Given records below:

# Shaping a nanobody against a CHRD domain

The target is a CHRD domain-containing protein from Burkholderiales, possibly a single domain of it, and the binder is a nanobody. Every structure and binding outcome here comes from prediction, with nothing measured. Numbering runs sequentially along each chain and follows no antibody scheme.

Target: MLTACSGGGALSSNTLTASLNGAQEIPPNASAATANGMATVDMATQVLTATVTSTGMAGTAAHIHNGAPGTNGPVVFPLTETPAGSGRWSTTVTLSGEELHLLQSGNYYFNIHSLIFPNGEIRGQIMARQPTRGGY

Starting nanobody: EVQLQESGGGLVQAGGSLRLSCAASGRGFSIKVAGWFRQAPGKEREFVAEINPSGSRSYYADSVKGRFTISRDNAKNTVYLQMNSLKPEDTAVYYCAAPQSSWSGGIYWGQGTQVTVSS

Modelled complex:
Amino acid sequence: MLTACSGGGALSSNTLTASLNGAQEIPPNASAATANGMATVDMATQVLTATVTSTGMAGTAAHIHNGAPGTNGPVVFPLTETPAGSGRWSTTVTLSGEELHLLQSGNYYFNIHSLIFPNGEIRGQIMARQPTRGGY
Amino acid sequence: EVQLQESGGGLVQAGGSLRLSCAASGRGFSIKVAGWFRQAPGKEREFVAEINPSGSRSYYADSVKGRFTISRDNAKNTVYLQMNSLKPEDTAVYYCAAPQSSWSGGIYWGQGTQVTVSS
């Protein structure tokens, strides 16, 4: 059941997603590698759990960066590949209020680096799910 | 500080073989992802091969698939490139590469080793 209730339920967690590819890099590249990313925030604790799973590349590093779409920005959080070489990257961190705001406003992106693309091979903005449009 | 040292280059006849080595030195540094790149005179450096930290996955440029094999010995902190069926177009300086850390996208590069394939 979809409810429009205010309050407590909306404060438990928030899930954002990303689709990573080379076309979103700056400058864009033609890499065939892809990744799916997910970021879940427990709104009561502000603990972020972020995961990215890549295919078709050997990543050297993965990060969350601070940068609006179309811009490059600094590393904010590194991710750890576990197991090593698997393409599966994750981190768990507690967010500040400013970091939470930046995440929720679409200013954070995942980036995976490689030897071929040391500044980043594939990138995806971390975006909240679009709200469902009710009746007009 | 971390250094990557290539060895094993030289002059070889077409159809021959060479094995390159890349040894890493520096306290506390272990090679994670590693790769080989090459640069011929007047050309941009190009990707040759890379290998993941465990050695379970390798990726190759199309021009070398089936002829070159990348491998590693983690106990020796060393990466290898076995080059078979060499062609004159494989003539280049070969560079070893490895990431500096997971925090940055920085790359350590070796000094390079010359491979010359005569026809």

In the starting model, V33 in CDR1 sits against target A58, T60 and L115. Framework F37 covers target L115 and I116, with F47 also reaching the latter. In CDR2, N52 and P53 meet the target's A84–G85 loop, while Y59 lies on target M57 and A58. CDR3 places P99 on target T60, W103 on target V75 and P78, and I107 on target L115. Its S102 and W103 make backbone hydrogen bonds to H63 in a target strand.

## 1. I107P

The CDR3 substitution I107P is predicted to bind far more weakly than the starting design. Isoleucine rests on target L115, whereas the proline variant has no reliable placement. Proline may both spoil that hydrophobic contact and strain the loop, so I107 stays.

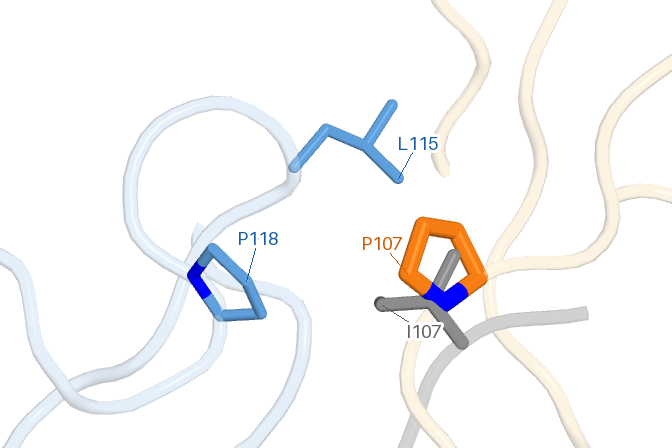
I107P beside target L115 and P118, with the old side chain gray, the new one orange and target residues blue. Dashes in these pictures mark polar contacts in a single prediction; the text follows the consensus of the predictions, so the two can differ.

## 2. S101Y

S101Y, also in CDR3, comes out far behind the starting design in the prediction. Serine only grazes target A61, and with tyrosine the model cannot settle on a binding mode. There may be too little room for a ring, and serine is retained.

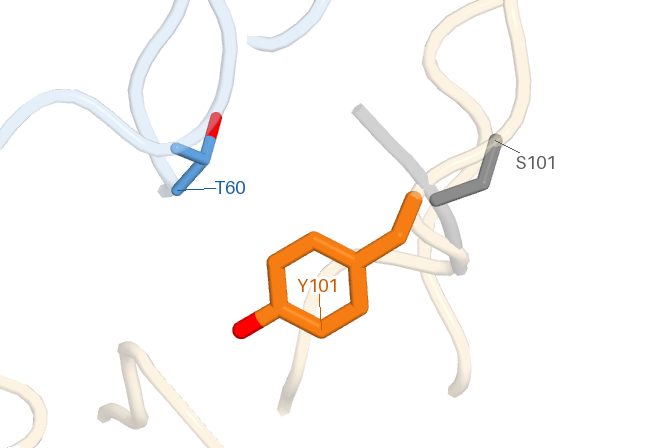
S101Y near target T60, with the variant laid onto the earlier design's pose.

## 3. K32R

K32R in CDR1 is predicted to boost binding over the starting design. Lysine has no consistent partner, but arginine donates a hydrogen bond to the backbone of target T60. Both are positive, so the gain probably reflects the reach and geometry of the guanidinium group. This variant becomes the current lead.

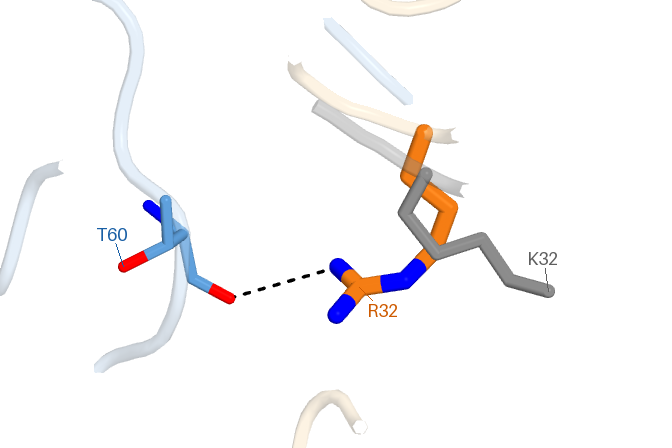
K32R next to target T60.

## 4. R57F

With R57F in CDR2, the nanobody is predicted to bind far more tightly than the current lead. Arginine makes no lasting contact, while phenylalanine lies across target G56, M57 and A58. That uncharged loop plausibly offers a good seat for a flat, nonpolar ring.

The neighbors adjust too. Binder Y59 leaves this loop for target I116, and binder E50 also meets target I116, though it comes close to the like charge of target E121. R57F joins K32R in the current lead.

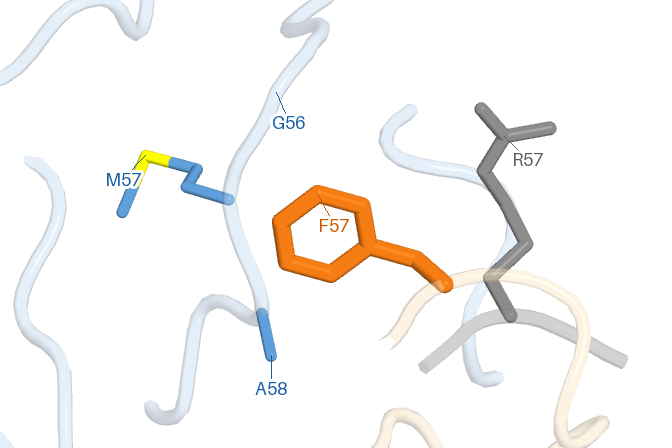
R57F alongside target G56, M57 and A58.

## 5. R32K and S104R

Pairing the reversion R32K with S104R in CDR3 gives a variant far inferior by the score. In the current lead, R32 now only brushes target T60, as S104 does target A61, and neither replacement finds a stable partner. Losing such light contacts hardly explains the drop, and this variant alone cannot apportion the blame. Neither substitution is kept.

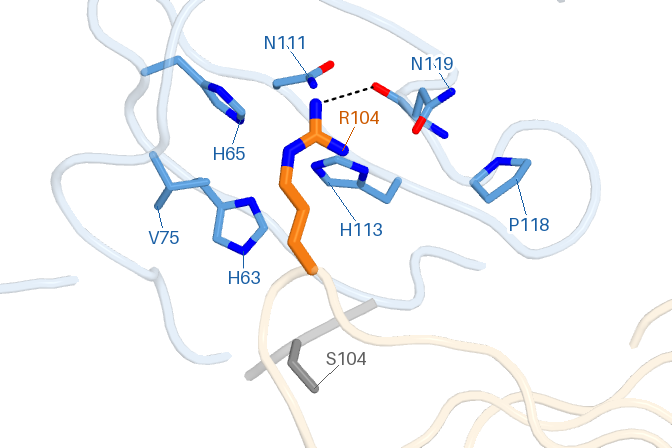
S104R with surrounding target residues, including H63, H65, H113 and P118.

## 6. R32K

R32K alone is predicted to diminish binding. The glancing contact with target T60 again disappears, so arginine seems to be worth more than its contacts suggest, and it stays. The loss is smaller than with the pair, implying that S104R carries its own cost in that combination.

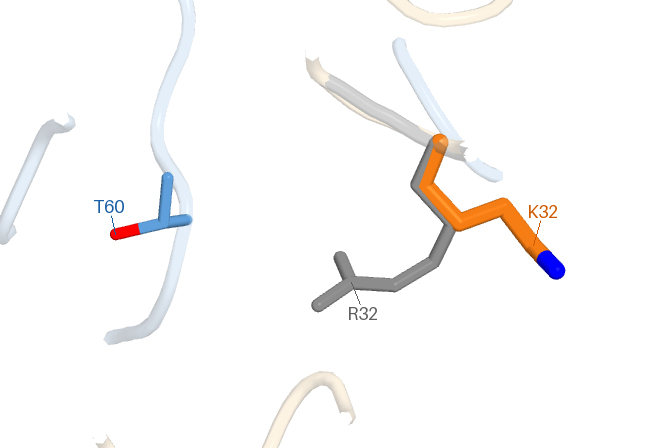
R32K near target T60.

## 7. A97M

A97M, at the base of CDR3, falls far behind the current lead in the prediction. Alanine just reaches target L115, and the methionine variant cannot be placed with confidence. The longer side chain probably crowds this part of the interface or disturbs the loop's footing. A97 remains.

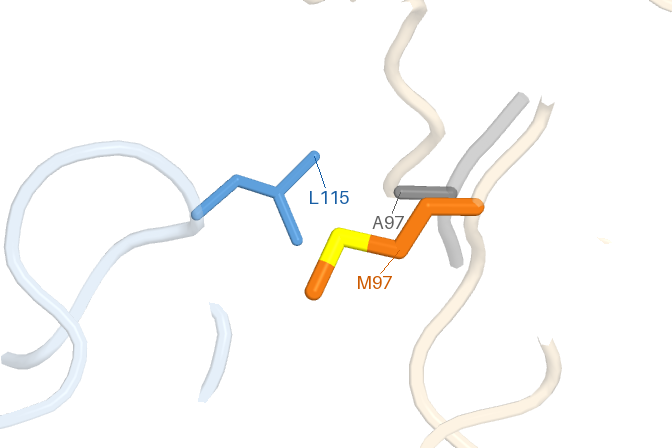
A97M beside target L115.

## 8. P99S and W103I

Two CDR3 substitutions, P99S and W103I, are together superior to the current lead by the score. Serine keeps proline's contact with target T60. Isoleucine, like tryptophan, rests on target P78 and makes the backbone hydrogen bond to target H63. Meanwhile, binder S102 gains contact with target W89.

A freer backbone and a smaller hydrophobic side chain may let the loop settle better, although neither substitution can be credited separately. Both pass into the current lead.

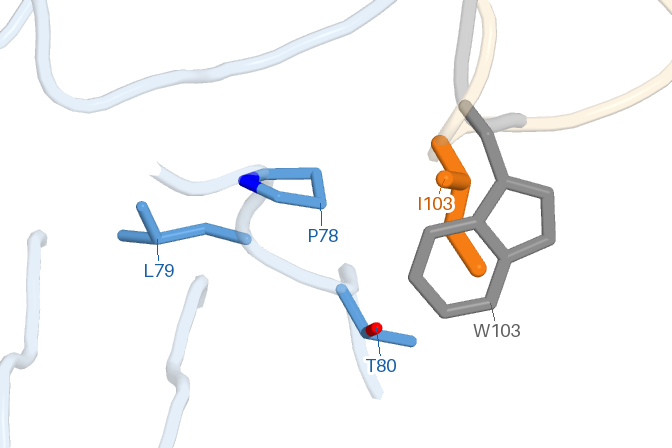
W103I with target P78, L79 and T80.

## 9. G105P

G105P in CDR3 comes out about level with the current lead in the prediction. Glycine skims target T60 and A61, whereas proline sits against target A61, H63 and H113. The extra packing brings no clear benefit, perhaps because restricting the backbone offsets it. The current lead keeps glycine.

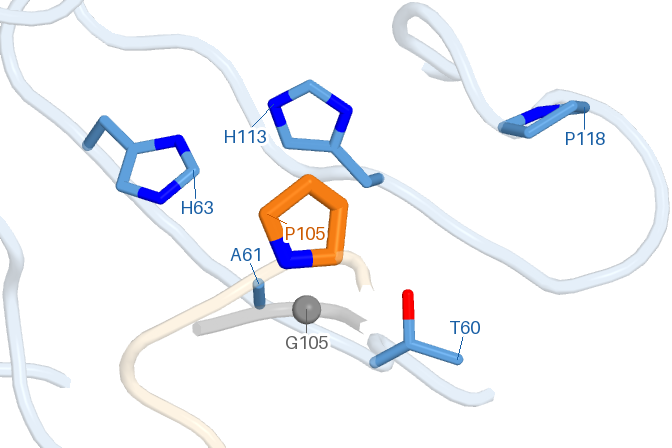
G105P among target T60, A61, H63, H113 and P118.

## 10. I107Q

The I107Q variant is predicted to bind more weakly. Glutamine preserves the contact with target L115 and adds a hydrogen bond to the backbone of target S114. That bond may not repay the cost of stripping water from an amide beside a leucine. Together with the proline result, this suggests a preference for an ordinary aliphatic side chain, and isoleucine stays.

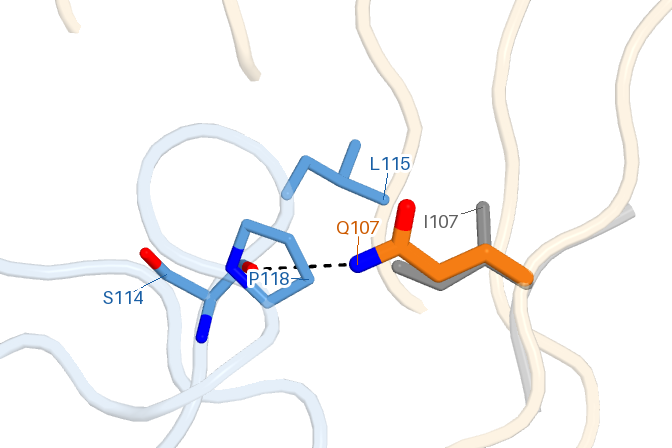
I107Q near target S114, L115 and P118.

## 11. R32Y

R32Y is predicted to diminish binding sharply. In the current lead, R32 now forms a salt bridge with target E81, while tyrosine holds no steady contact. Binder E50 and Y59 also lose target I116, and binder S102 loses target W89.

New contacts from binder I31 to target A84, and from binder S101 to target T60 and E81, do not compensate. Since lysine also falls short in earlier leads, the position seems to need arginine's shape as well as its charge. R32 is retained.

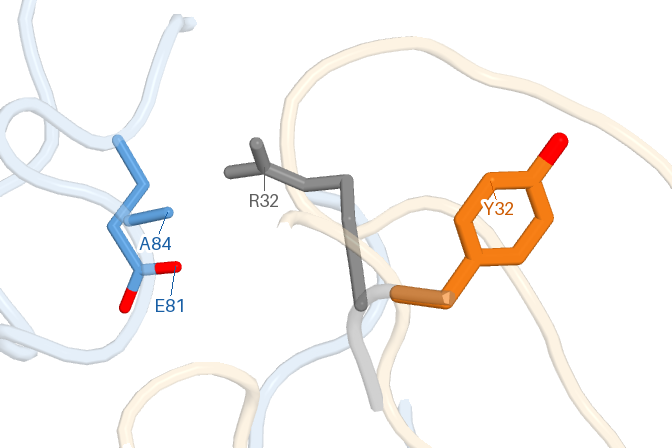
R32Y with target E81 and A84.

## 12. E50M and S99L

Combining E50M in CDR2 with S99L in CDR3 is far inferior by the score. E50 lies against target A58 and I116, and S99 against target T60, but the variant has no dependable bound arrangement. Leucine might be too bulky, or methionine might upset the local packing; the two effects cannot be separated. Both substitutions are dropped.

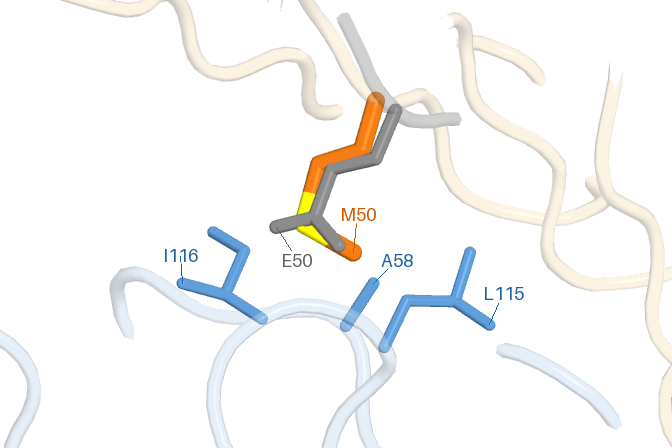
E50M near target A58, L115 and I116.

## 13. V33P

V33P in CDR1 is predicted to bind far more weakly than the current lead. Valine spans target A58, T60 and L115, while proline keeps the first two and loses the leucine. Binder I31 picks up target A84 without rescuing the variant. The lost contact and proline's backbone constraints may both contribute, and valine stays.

End of Given records.

:: Assignment ::
The records above are to be restated word for word, with every picture left out.

:: Solution to this problem ::
# Shaping a nanobody against a CHRD domain

The target is a CHRD domain-containing protein from Burkholderiales, possibly a single domain of it, and the binder is a nanobody. Every structure and binding outcome here comes from prediction, with nothing measured. Numbering runs sequentially along each chain and follows no antibody scheme.

Target: MLTACSGGGALSSNTLTASLNGAQEIPPNASAATANGMATVDMATQVLTATVTSTGMAGTAAHIHNGAPGTNGPVVFPLTETPAGSGRWSTTVTLSGEELHLLQSGNYYFNIHSLIFPNGEIRGQIMARQPTRGGY

Starting nanobody: EVQLQESGGGLVQAGGSLRLSCAASGRGFSIKVAGWFRQAPGKEREFVAEINPSGSRSYYADSVKGRFTISRDNAKNTVYLQMNSLKPEDTAVYYCAAPQSSWSGGIYWGQGTQVTVSS

Modelled complex:
Amino acid sequence: MLTACSGGGALSSNTLTASLNGAQEIPPNASAATANGMATVDMATQVLTATVTSTGMAGTAAHIHNGAPGTNGPVVFPLTETPAGSGRWSTTVTLSGEELHLLQSGNYYFNIHSLIFPNGEIRGQIMARQPTRGGY
Amino acid sequence: EVQLQESGGGLVQAGGSLRLSCAASGRGFSIKVAGWFRQAPGKEREFVAEINPSGSRSYYADSVKGRFTISRDNAKNTVYLQMNSLKPEDTAVYYCAAPQSSWSGGIYWGQGTQVTVSS
């Protein structure tokens, strides 16, 4: 059941997603590698759990960066590949209020680096799910 | 500080073989992802091969698939490139590469080793 209730339920967690590819890099590249990313925030604790799973590349590093779409920005959080070489990257961190705001406003992106693309091979903005449009 | 040292280059006849080595030195540094790149005179450096930290996955440029094999010995902190069926177009300086850390996208590069394939 979809409810429009205010309050407590909306404060438990928030899930954002990303689709990573080379076309979103700056400058864009033609890499065939892809990744799916997910970021879940427990709104009561502000603990972020972020995961990215890549295919078709050997990543050297993965990060969350601070940068609006179309811009490059600094590393904010590194991710750890576990197991090593698997393409599966994750981190768990507690967010500040400013970091939470930046995440929720679409200013954070995942980036995976490689030897071929040391500044980043594939990138995806971390975006909240679009709200469902009710009746007009 | 971390250094990557290539060895094993030289002059070889077409159809021959060479094995390159890349040894890493520096306290506390272990090679994670590693790769080989090459640069011929007047050309941009190009990707040759890379290998993941465990050695379970390798990726190759199309021009070398089936002829070159990348491998590693983690106990020796060393990466290898076995080059078979060499062609004159494989003539280049070969560079070893490895990431500096997971925090940055920085790359350590070796000094390079010359491979010359005569026809």

In the starting model, V33 in CDR1 sits against target A58, T60 and L115. Framework F37 covers target L115 and I116, with F47 also reaching the latter. In CDR2, N52 and P53 meet the target's A84–G85 loop, while Y59 lies on target M57 and A58. CDR3 places P99 on target T60, W103 on target V75 and P78, and I107 on target L115. Its S102 and W103 make backbone hydrogen bonds to H63 in a target strand.

## 1. I107P

The CDR3 substitution I107P is predicted to bind far more weakly than the starting design. Isoleucine rests on target L115, whereas the proline variant has no reliable placement. Proline may both spoil that hydrophobic contact and strain the loop, so I107 stays.

I107P beside target L115 and P118, with the old side chain gray, the new one orange and target residues blue. Dashes in these pictures mark polar contacts in a single prediction; the text follows the consensus of the predictions, so the two can differ.

## 2. S101Y

S101Y, also in CDR3, comes out far behind the starting design in the prediction. Serine only grazes target A61, and with tyrosine the model cannot settle on a binding mode. There may be too little room for a ring, and serine is retained.

S101Y near target T60, with the variant laid onto the earlier design's pose.

## 3. K32R

K32R in CDR1 is predicted to boost binding over the starting design. Lysine has no consistent partner, but arginine donates a hydrogen bond to the backbone of target T60. Both are positive, so the gain probably reflects the reach and geometry of the guanidinium group. This variant becomes the current lead.

K32R next to target T60.

## 4. R57F

With R57F in CDR2, the nanobody is predicted to bind far more tightly than the current lead. Arginine makes no lasting contact, while phenylalanine lies across target G56, M57 and A58. That uncharged loop plausibly offers a good seat for a flat, nonpolar ring.

The neighbors adjust too. Binder Y59 leaves this loop for target I116, and binder E50 also meets target I116, though it comes close to the like charge of target E121. R57F joins K32R in the current lead.

R57F alongside target G56, M57 and A58.

## 5. R32K and S104R

Pairing the reversion R32K with S104R in CDR3 gives a variant far inferior by the score. In the current lead, R32 now only brushes target T60, as S104 does target A61, and neither replacement finds a stable partner. Losing such light contacts hardly explains the drop, and this variant alone cannot apportion the blame. Neither substitution is kept.

S104R with surrounding target residues, including H63, H65, H113 and P118.

## 6. R32K

R32K alone is predicted to diminish binding. The glancing contact with target T60 again disappears, so arginine seems to be worth more than its contacts suggest, and it stays. The loss is smaller than with the pair, implying that S104R carries its own cost in that combination.

R32K near target T60.

## 7. A97M

A97M, at the base of CDR3, falls far behind the current lead in the prediction. Alanine just reaches target L115, and the methionine variant cannot be placed with confidence. The longer side chain probably crowds this part of the interface or disturbs the loop's footing. A97 remains.

A97M beside target L115.

## 8. P99S and W103I

Two CDR3 substitutions, P99S and W103I, are together superior to the current lead by the score. Serine keeps proline's contact with target T60. Isoleucine, like tryptophan, rests on target P78 and makes the backbone hydrogen bond to target H63. Meanwhile, binder S102 gains contact with target W89.

A freer backbone and a smaller hydrophobic side chain may let the loop settle better, although neither substitution can be credited separately. Both pass into the current lead.

W103I with target P78, L79 and T80.

## 9. G105P

G105P in CDR3 comes out about level with the current lead in the prediction. Glycine skims target T60 and A61, whereas proline sits against target A61, H63 and H113. The extra packing brings no clear benefit, perhaps because restricting the backbone offsets it. The current lead keeps glycine.

G105P among target T60, A61, H63, H113 and P118.

## 10. I107Q

The I107Q variant is predicted to bind more weakly. Glutamine preserves the contact with target L115 and adds a hydrogen bond to the backbone of target S114. That bond may not repay the cost of stripping water from an amide beside a leucine. Together with the proline result, this suggests a preference for an ordinary aliphatic side chain, and isoleucine stays.

I107Q near target S114, L115 and P118.

## 11. R32Y

R32Y is predicted to diminish binding sharply. In the current lead, R32 now forms a salt bridge with target E81, while tyrosine holds no steady contact. Binder E50 and Y59 also lose target I116, and binder S102 loses target W89.

New contacts from binder I31 to target A84, and from binder S101 to target T60 and E81, do not compensate. Since lysine also falls short in earlier leads, the position seems to need arginine's shape as well as its charge. R32 is retained.

R32Y with target E81 and A84.

## 12. E50M and S99L

Combining E50M in CDR2 with S99L in CDR3 is far inferior by the score. E50 lies against target A58 and I116, and S99 against target T60, but the variant has no dependable bound arrangement. Leucine might be too bulky, or methionine might upset the local packing; the two effects cannot be separated. Both substitutions are dropped.

E50M near target A58, L115 and I116.

## 13. V33P

V33P in CDR1 is predicted to bind far more weakly than the current lead. Valine spans target A58, T60 and L115, while proline keeps the first two and loses the leucine. Binder I31 picks up target A84 without rescuing the variant. The lost contact and proline's backbone constraints may both contribute, and valine stays.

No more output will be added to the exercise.